%%

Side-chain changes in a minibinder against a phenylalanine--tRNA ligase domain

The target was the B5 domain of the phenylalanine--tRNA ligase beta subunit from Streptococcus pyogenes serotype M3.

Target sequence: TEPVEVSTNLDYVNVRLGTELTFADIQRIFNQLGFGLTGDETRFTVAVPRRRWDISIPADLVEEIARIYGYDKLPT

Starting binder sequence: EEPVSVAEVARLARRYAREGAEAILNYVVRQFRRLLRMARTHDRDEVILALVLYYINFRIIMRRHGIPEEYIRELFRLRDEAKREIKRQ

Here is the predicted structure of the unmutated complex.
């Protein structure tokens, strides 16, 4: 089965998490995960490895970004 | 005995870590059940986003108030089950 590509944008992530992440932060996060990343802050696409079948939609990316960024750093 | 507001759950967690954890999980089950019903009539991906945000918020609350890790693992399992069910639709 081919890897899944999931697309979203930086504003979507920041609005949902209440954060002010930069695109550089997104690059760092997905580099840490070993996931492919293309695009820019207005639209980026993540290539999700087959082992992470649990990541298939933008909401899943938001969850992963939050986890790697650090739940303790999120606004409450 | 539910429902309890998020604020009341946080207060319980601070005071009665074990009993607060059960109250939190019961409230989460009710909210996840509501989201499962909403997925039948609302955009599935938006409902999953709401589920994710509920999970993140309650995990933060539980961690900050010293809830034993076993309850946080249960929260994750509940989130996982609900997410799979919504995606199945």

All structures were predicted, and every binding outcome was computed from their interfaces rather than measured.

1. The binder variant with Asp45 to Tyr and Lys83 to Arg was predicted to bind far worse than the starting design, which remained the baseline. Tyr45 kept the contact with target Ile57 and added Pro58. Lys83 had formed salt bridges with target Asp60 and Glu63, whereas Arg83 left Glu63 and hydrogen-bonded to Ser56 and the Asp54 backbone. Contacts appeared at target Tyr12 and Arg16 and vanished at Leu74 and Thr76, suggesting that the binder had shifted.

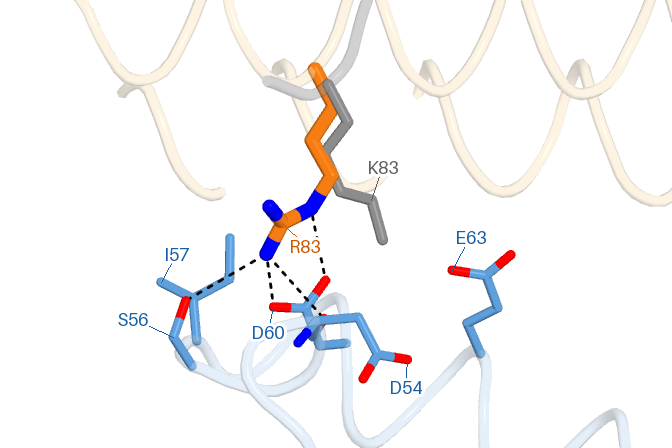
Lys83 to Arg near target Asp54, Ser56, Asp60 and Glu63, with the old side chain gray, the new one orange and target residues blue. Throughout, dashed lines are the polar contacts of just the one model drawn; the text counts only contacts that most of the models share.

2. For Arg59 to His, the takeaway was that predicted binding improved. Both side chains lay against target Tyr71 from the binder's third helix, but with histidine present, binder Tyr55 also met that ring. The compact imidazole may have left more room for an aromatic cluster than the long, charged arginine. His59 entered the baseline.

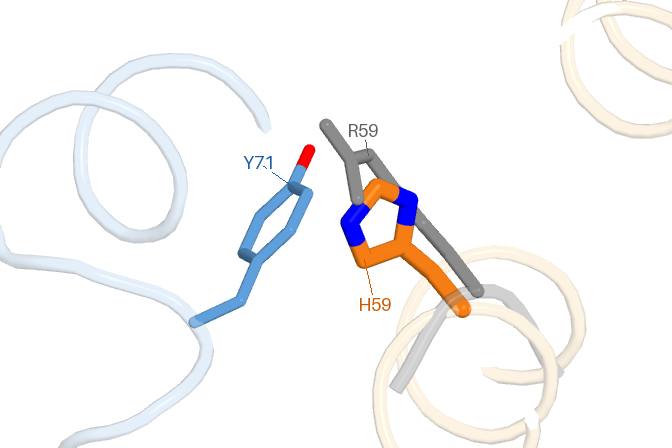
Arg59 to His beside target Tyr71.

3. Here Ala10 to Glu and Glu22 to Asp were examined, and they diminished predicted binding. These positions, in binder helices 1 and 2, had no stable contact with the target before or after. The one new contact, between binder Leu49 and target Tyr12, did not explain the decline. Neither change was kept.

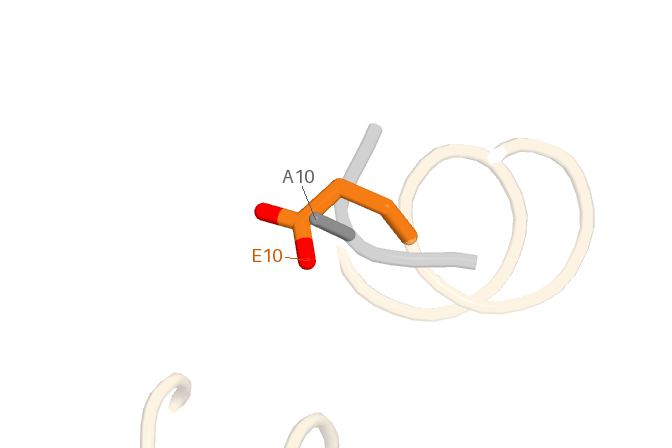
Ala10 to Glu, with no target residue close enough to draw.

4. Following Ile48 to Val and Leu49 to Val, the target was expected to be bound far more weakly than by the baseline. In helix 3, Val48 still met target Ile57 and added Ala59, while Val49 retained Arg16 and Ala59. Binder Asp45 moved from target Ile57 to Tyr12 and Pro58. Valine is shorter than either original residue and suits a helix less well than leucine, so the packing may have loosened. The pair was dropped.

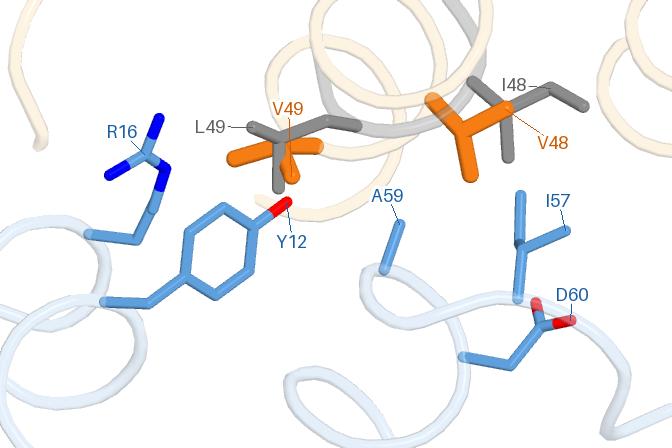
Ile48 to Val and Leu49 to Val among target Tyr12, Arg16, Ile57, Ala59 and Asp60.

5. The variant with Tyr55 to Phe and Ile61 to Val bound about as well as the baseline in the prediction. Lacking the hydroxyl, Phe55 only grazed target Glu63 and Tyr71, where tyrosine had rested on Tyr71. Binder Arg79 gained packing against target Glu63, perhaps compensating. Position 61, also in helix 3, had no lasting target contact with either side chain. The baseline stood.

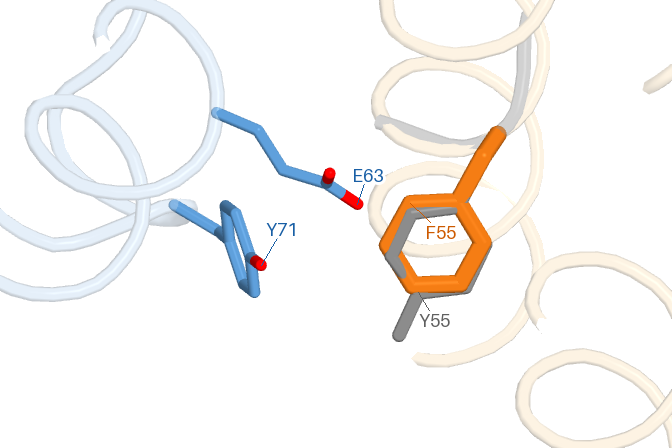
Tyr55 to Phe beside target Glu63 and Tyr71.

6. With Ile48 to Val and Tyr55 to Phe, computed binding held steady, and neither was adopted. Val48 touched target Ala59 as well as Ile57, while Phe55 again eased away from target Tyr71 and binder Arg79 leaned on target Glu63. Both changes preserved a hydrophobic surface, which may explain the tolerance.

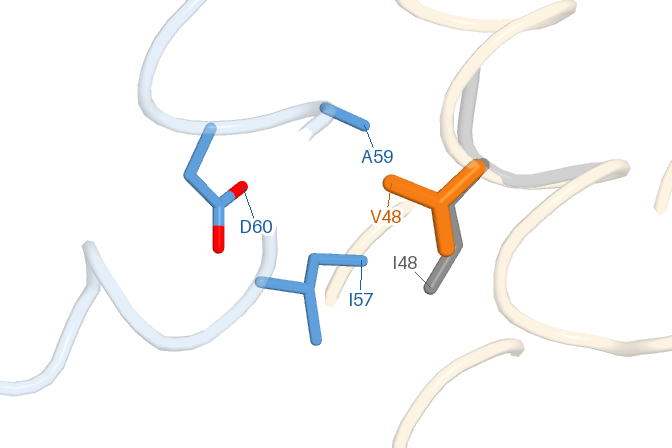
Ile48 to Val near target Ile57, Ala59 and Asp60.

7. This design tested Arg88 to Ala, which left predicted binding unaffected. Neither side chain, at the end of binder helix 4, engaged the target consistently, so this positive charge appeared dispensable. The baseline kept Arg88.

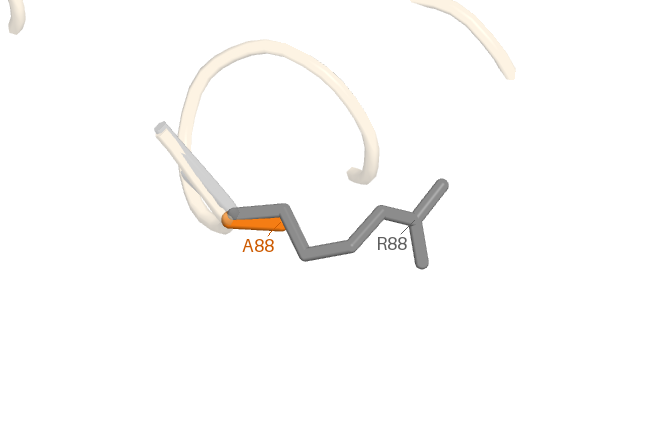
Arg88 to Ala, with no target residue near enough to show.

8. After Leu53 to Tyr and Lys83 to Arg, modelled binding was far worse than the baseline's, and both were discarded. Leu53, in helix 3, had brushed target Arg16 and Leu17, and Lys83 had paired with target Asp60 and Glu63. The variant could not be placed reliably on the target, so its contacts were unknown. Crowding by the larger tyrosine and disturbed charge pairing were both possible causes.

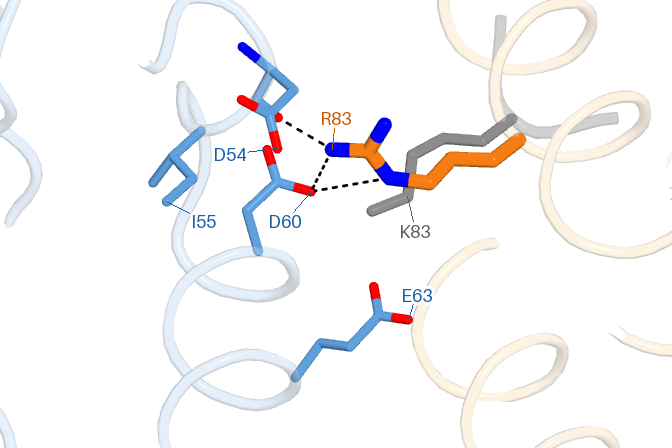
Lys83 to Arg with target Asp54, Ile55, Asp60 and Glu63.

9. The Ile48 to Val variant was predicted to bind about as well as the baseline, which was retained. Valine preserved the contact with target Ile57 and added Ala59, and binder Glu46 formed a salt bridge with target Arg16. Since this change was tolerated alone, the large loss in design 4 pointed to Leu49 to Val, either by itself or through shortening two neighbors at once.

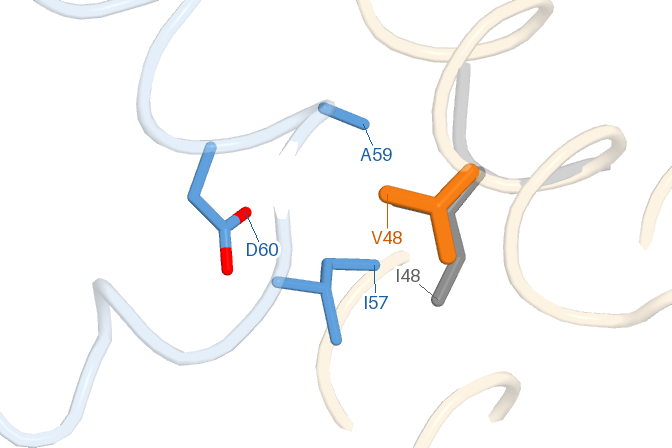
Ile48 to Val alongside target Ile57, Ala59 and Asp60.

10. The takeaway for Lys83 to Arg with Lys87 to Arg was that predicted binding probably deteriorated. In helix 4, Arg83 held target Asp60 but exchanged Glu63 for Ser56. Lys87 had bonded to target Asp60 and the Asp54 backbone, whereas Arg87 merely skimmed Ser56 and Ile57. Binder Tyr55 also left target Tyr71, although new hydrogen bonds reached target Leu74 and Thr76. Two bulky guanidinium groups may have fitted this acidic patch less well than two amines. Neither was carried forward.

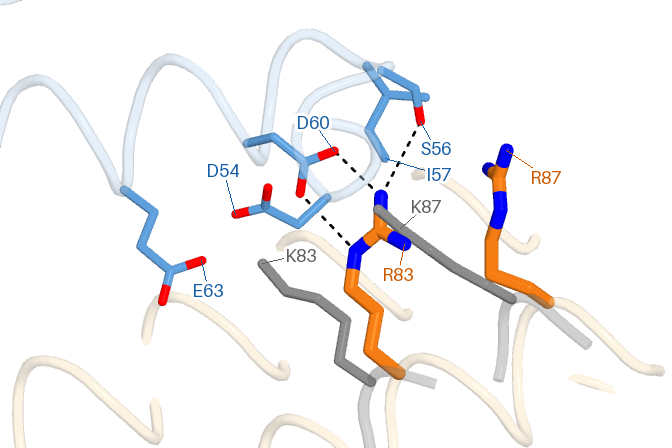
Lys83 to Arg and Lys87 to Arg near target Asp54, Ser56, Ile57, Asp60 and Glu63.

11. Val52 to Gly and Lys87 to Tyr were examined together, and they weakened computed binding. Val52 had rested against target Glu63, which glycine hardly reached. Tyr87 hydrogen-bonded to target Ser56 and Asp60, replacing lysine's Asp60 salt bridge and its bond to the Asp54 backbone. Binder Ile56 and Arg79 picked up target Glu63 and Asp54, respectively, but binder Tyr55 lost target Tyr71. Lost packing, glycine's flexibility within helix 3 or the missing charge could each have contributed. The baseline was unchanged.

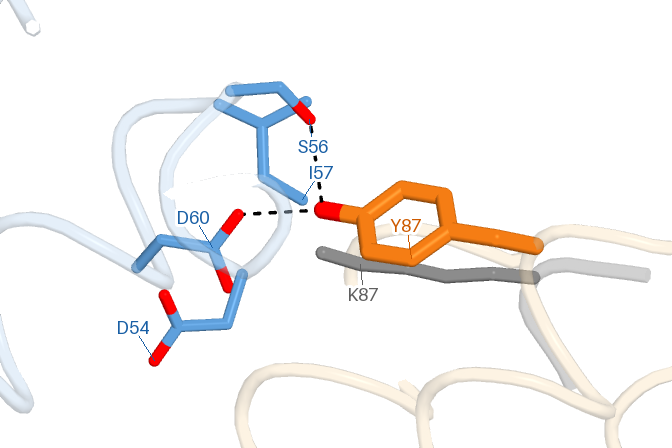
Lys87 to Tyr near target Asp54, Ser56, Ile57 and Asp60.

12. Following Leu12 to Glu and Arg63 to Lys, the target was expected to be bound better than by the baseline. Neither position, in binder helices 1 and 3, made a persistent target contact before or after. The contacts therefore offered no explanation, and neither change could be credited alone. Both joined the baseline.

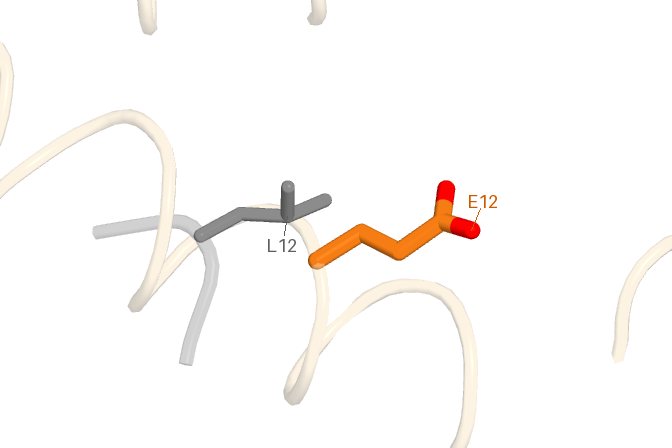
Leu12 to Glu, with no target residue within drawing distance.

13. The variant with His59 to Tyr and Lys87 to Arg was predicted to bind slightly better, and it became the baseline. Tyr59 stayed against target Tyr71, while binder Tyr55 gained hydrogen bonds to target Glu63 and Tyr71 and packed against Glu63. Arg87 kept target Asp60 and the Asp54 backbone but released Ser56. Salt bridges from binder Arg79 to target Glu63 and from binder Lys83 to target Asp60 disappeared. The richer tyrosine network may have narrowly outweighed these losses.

%%

Word for word, print the material above, but without its pictures.

Exercise solution
Side-chain changes in a minibinder against a phenylalanine--tRNA ligase domain

The target was the B5 domain of the phenylalanine--tRNA ligase beta subunit from Streptococcus pyogenes serotype M3.

Target sequence: TEPVEVSTNLDYVNVRLGTELTFADIQRIFNQLGFGLTGDETRFTVAVPRRRWDISIPADLVEEIARIYGYDKLPT

Starting binder sequence: EEPVSVAEVARLARRYAREGAEAILNYVVRQFRRLLRMARTHDRDEVILALVLYYINFRIIMRRHGIPEEYIRELFRLRDEAKREIKRQ

Here is the predicted structure of the unmutated complex.
């Protein structure tokens, strides 16, 4: 089965998490995960490895970004 | 005995870590059940986003108030089950 590509944008992530992440932060996060990343802050696409079948939609990316960024750093 | 507001759950967690954890999980089950019903009539991906945000918020609350890790693992399992069910639709 081919890897899944999931697309979203930086504003979507920041609005949902209440954060002010930069695109550089997104690059760092997905580099840490070993996931492919293309695009820019207005639209980026993540290539999700087959082992992470649990990541298939933008909401899943938001969850992963939050986890790697650090739940303790999120606004409450 | 539910429902309890998020604020009341946080207060319980601070005071009665074990009993607060059960109250939190019961409230989460009710909210996840509501989201499962909403997925039948609302955009599935938006409902999953709401589920994710509920999970993140309650995990933060539980961690900050010293809830034993076993309850946080249960929260994750509940989130996982609900997410799979919504995606199945």

All structures were predicted, and every binding outcome was computed from their interfaces rather than measured.

1. The binder variant with Asp45 to Tyr and Lys83 to Arg was predicted to bind far worse than the starting design, which remained the baseline. Tyr45 kept the contact with target Ile57 and added Pro58. Lys83 had formed salt bridges with target Asp60 and Glu63, whereas Arg83 left Glu63 and hydrogen-bonded to Ser56 and the Asp54 backbone. Contacts appeared at target Tyr12 and Arg16 and vanished at Leu74 and Thr76, suggesting that the binder had shifted.

Lys83 to Arg near target Asp54, Ser56, Asp60 and Glu63, with the old side chain gray, the new one orange and target residues blue. Throughout, dashed lines are the polar contacts of just the one model drawn; the text counts only contacts that most of the models share.

2. For Arg59 to His, the takeaway was that predicted binding improved. Both side chains lay against target Tyr71 from the binder's third helix, but with histidine present, binder Tyr55 also met that ring. The compact imidazole may have left more room for an aromatic cluster than the long, charged arginine. His59 entered the baseline.

Arg59 to His beside target Tyr71.

3. Here Ala10 to Glu and Glu22 to Asp were examined, and they diminished predicted binding. These positions, in binder helices 1 and 2, had no stable contact with the target before or after. The one new contact, between binder Leu49 and target Tyr12, did not explain the decline. Neither change was kept.

Ala10 to Glu, with no target residue close enough to draw.

4. Following Ile48 to Val and Leu49 to Val, the target was expected to be bound far more weakly than by the baseline. In helix 3, Val48 still met target Ile57 and added Ala59, while Val49 retained Arg16 and Ala59. Binder Asp45 moved from target Ile57 to Tyr12 and Pro58. Valine is shorter than either original residue and suits a helix less well than leucine, so the packing may have loosened. The pair was dropped.

Ile48 to Val and Leu49 to Val among target Tyr12, Arg16, Ile57, Ala59 and Asp60.

5. The variant with Tyr55 to Phe and Ile61 to Val bound about as well as the baseline in the prediction. Lacking the hydroxyl, Phe55 only grazed target Glu63 and Tyr71, where tyrosine had rested on Tyr71. Binder Arg79 gained packing against target Glu63, perhaps compensating. Position 61, also in helix 3, had no lasting target contact with either side chain. The baseline stood.

Tyr55 to Phe beside target Glu63 and Tyr71.

6. With Ile48 to Val and Tyr55 to Phe, computed binding held steady, and neither was adopted. Val48 touched target Ala59 as well as Ile57, while Phe55 again eased away from target Tyr71 and binder Arg79 leaned on target Glu63. Both changes preserved a hydrophobic surface, which may explain the tolerance.

Ile48 to Val near target Ile57, Ala59 and Asp60.

7. This design tested Arg88 to Ala, which left predicted binding unaffected. Neither side chain, at the end of binder helix 4, engaged the target consistently, so this positive charge appeared dispensable. The baseline kept Arg88.

Arg88 to Ala, with no target residue near enough to show.

8. After Leu53 to Tyr and Lys83 to Arg, modelled binding was far worse than the baseline's, and both were discarded. Leu53, in helix 3, had brushed target Arg16 and Leu17, and Lys83 had paired with target Asp60 and Glu63. The variant could not be placed reliably on the target, so its contacts were unknown. Crowding by the larger tyrosine and disturbed charge pairing were both possible causes.

Lys83 to Arg with target Asp54, Ile55, Asp60 and Glu63.

9. The Ile48 to Val variant was predicted to bind about as well as the baseline, which was retained. Valine preserved the contact with target Ile57 and added Ala59, and binder Glu46 formed a salt bridge with target Arg16. Since this change was tolerated alone, the large loss in design 4 pointed to Leu49 to Val, either by itself or through shortening two neighbors at once.

Ile48 to Val alongside target Ile57, Ala59 and Asp60.

10. The takeaway for Lys83 to Arg with Lys87 to Arg was that predicted binding probably deteriorated. In helix 4, Arg83 held target Asp60 but exchanged Glu63 for Ser56. Lys87 had bonded to target Asp60 and the Asp54 backbone, whereas Arg87 merely skimmed Ser56 and Ile57. Binder Tyr55 also left target Tyr71, although new hydrogen bonds reached target Leu74 and Thr76. Two bulky guanidinium groups may have fitted this acidic patch less well than two amines. Neither was carried forward.

Lys83 to Arg and Lys87 to Arg near target Asp54, Ser56, Ile57, Asp60 and Glu63.

11. Val52 to Gly and Lys87 to Tyr were examined together, and they weakened computed binding. Val52 had rested against target Glu63, which glycine hardly reached. Tyr87 hydrogen-bonded to target Ser56 and Asp60, replacing lysine's Asp60 salt bridge and its bond to the Asp54 backbone. Binder Ile56 and Arg79 picked up target Glu63 and Asp54, respectively, but binder Tyr55 lost target Tyr71. Lost packing, glycine's flexibility within helix 3 or the missing charge could each have contributed. The baseline was unchanged.

Lys87 to Tyr near target Asp54, Ser56, Ile57 and Asp60.

12. Following Leu12 to Glu and Arg63 to Lys, the target was expected to be bound better than by the baseline. Neither position, in binder helices 1 and 3, made a persistent target contact before or after. The contacts therefore offered no explanation, and neither change could be credited alone. Both joined the baseline.

Leu12 to Glu, with no target residue within drawing distance.

13. The variant with His59 to Tyr and Lys87 to Arg was predicted to bind slightly better, and it became the baseline. Tyr59 stayed against target Tyr71, while binder Tyr55 gained hydrogen bonds to target Glu63 and Tyr71 and packed against Glu63. Arg87 kept target Asp60 and the Asp54 backbone but released Ser56. Salt bridges from binder Arg79 to target Glu63 and from binder Lys83 to target Asp60 disappeared. The richer tyrosine network may have narrowly outweighed these losses.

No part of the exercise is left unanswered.